Many traditional commercial dog foods don’t work in the long run. You might pay a little higher price, but it’s worth it for the livelihood of your pooch. If you buy cheap food, you run into issues where it can trigger allergies and other problems.
Best Puppy Food: Dry Food or Wet Food?
It’s the age-old debate—wet or dry food? The short answer is that it’s ultimately up to you and your veterinarian. Let’s weigh some pros and cons of both.
Dry kibble provides your puppy with properties that keep their teeth clean, their muscles strong, and their body is growing.
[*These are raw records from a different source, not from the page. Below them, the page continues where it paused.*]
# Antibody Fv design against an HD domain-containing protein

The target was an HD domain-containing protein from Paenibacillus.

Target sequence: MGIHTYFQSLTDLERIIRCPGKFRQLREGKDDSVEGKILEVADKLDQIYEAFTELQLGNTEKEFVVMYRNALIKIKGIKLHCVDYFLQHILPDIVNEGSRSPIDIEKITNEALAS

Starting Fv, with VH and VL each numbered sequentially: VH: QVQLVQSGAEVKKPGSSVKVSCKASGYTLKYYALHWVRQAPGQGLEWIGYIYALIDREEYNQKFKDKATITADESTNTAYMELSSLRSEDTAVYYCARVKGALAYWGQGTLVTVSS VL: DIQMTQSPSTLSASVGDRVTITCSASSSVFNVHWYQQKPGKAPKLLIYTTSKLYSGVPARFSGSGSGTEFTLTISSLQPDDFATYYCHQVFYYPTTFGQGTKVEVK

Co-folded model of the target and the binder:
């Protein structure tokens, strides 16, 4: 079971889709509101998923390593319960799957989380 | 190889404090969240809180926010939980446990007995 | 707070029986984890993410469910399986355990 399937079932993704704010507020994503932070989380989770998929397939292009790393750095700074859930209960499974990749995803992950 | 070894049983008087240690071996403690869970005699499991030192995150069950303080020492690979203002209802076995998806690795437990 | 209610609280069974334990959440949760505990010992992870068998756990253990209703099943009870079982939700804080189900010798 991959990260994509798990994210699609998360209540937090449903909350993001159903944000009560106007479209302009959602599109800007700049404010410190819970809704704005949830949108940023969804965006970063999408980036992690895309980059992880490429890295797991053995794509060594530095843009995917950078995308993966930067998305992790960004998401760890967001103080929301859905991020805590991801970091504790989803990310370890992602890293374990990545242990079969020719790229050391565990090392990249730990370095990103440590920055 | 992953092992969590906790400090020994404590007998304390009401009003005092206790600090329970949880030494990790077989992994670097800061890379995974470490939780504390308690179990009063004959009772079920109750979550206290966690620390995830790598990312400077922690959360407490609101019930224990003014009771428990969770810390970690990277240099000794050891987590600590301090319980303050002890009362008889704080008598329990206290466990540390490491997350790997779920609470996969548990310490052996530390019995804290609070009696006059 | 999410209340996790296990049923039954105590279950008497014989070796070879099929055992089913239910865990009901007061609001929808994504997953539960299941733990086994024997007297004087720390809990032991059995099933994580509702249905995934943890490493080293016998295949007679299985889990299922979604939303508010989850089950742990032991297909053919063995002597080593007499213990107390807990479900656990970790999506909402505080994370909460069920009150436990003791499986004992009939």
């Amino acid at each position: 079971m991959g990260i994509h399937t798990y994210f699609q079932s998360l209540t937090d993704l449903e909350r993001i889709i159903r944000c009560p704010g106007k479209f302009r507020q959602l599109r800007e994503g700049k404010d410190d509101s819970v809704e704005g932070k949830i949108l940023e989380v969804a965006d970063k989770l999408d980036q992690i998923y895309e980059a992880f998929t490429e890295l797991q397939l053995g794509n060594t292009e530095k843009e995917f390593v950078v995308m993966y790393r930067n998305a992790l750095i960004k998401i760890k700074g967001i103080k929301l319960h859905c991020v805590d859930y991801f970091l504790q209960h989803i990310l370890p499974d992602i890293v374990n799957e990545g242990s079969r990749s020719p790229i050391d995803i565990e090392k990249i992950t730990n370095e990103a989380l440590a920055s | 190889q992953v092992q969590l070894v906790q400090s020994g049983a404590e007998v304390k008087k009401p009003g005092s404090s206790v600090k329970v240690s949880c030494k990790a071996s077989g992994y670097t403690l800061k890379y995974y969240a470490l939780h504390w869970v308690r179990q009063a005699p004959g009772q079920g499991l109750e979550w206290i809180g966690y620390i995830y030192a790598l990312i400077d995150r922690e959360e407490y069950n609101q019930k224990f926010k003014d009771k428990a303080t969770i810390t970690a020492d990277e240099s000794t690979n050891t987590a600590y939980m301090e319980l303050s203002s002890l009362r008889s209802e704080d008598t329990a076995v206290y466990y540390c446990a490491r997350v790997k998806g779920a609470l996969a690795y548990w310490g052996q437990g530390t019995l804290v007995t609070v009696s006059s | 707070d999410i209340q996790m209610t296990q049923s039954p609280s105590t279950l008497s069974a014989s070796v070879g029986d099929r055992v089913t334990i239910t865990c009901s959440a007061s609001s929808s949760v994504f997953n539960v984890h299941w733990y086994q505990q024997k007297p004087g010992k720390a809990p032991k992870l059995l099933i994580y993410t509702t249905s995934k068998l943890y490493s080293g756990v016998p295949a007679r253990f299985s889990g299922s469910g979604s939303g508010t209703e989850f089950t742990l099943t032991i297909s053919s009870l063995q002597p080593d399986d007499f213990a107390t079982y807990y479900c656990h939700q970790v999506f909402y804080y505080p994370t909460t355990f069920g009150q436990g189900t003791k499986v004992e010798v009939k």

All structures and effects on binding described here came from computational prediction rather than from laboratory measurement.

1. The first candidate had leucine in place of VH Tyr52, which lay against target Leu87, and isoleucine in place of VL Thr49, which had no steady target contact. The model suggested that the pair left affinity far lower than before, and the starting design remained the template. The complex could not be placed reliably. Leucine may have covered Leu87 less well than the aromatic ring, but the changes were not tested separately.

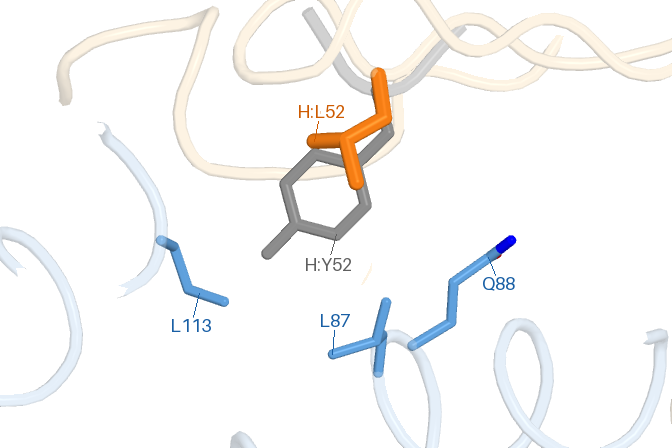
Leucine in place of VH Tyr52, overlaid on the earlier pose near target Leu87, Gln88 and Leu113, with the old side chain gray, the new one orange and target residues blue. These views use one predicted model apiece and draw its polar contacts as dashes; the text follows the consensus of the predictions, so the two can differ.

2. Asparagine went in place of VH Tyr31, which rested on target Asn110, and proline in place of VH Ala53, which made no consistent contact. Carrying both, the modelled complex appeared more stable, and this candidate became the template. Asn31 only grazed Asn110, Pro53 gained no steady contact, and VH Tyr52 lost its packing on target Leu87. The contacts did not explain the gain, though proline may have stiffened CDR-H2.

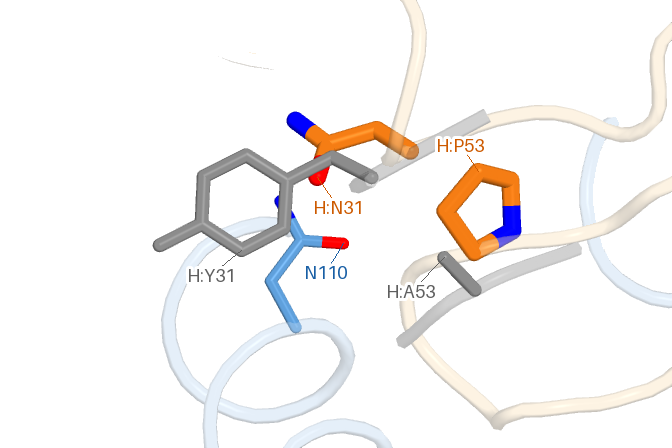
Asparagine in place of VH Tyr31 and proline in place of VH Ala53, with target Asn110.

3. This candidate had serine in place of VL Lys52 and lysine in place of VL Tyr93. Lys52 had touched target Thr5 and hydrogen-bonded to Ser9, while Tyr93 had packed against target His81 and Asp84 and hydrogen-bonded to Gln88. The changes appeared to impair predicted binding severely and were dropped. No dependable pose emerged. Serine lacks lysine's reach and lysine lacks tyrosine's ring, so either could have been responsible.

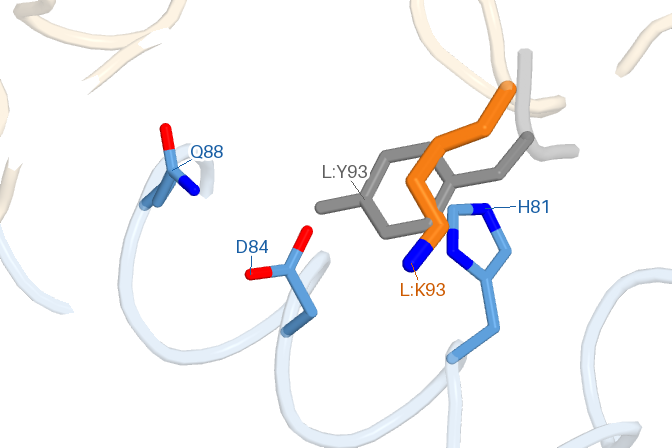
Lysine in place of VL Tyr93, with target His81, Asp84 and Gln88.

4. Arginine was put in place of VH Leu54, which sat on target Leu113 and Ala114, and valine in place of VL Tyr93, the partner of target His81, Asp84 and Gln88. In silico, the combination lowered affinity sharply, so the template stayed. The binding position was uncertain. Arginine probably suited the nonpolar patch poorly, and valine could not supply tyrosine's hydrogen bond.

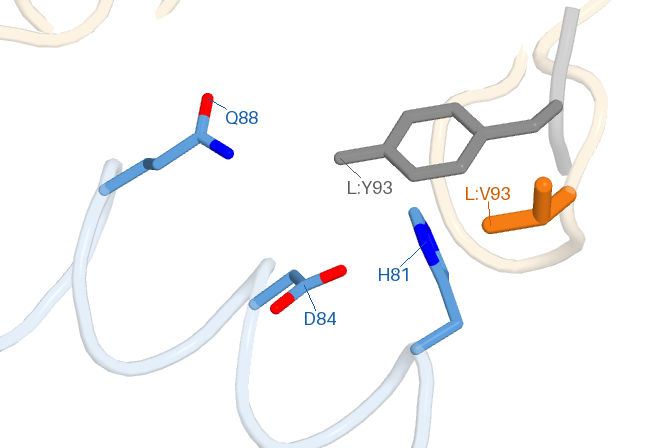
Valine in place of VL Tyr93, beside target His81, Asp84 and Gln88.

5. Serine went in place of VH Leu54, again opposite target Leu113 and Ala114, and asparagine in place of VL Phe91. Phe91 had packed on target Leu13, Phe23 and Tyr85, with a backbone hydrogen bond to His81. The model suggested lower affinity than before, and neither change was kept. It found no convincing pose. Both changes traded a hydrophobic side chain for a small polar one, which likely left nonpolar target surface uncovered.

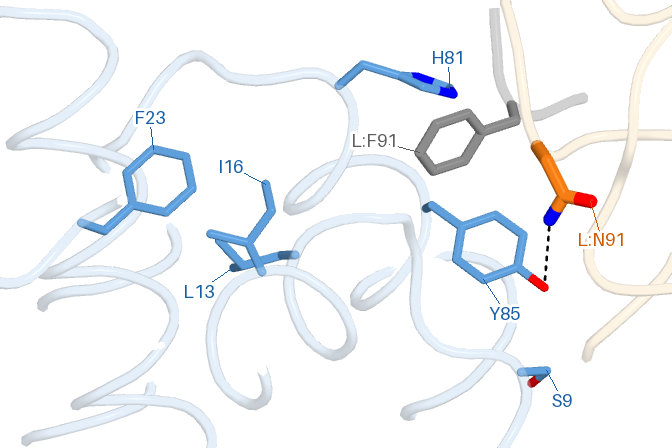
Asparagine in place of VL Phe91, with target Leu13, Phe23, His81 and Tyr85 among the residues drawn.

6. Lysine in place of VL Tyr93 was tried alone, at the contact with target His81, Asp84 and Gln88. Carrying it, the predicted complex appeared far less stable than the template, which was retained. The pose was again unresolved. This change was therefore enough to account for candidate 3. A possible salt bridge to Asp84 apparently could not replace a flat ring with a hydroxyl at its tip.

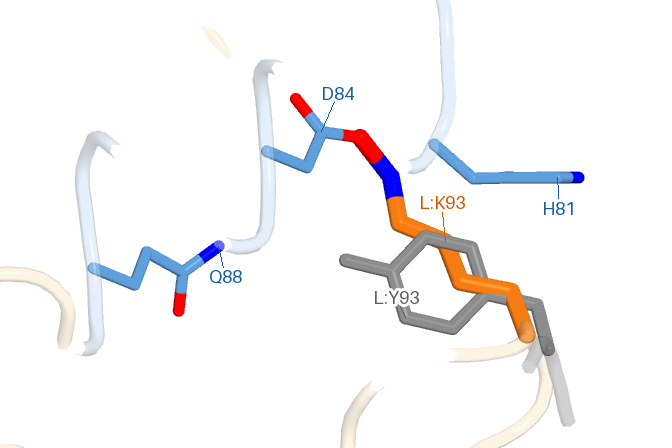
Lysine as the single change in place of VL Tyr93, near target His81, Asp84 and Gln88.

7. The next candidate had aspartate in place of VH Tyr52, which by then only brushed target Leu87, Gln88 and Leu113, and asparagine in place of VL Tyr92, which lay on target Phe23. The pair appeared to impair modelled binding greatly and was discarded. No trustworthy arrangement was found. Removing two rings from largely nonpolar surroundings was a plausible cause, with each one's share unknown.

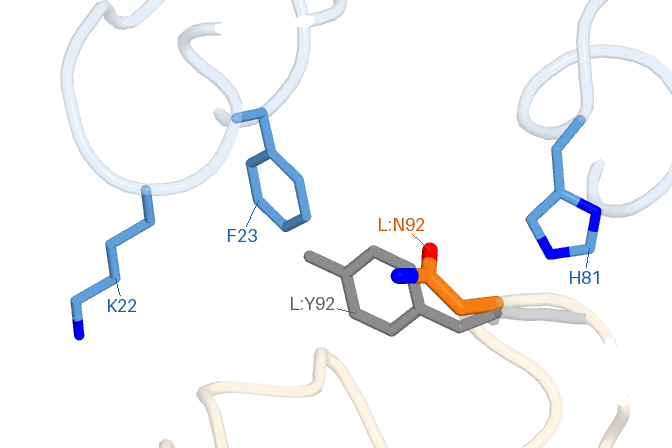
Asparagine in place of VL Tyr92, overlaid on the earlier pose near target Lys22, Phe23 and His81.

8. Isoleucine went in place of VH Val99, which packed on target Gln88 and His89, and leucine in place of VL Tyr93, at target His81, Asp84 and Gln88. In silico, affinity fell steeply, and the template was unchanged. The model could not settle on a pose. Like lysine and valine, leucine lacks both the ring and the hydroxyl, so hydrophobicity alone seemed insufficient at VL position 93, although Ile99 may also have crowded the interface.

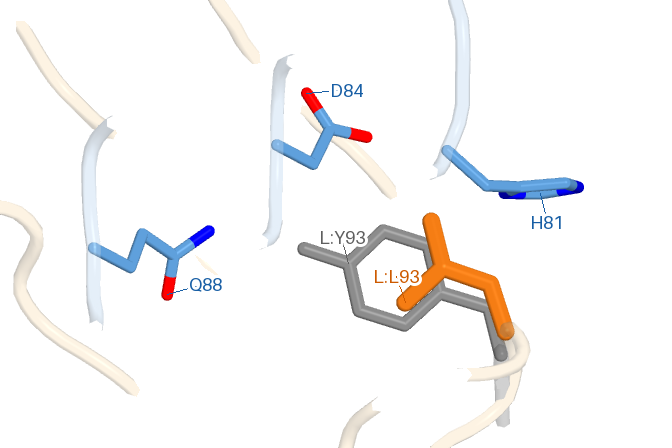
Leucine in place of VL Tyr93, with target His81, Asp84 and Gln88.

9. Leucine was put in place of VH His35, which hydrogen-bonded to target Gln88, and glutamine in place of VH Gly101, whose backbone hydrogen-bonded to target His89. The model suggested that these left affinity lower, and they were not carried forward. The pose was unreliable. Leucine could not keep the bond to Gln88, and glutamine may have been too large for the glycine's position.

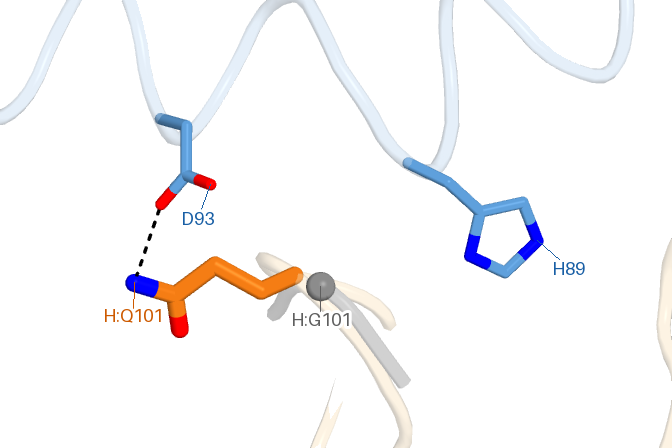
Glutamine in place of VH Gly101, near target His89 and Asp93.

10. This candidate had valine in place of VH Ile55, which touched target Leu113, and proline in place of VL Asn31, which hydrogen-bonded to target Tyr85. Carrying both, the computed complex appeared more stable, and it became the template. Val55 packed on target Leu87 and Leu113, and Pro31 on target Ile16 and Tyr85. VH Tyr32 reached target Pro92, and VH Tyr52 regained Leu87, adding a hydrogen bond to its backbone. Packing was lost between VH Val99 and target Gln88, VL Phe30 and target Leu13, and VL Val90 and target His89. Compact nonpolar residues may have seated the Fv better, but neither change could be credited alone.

It fits the nutritional profiles necessary for all canines to grow as they should.
Wet food is incredibly delicious for your little pooch. They will delight in the savory taste which boosts appetite. Wet food also has a higher amount of protein and moisture which are both very essential to your growing puppy.
Dry Dog Food
- Keeps your puppies teeth clean and tartar free
- Provides a carefully crafted, well-balanced diet
- Dry kibble keeps longer than wet food
- There is less moisture in dry kibble
- Many dry kibble foods contain fillers, artificial flavors, and preservatives
Wet Dog Food
- It is typically higher in protein
- It has a high moisture content
- It tends to be more savory
- Does not clean teeth
- It can get more expensive
There is also semi-moist dry dog food to give your puppy the best of both worlds. Add some moisture with delicious flavor—reap the benefits.
When to Switch from Puppy Food to Adult Food
It’s probably no surprise that the range is a little bit wide for transition and your dog to adult dog food. It might be a little bit tricky, especially if you have a mixed breed. Larger and giant size breeds typically need extra nutrition longer than miniature and toy breeds.
Toy breeds — Toy, teacup, and tiny breeds are generally dogs that are under 12 pounds when fully grown. You should naturally transition them from puppy food to adult dog food between 6-7 months of age.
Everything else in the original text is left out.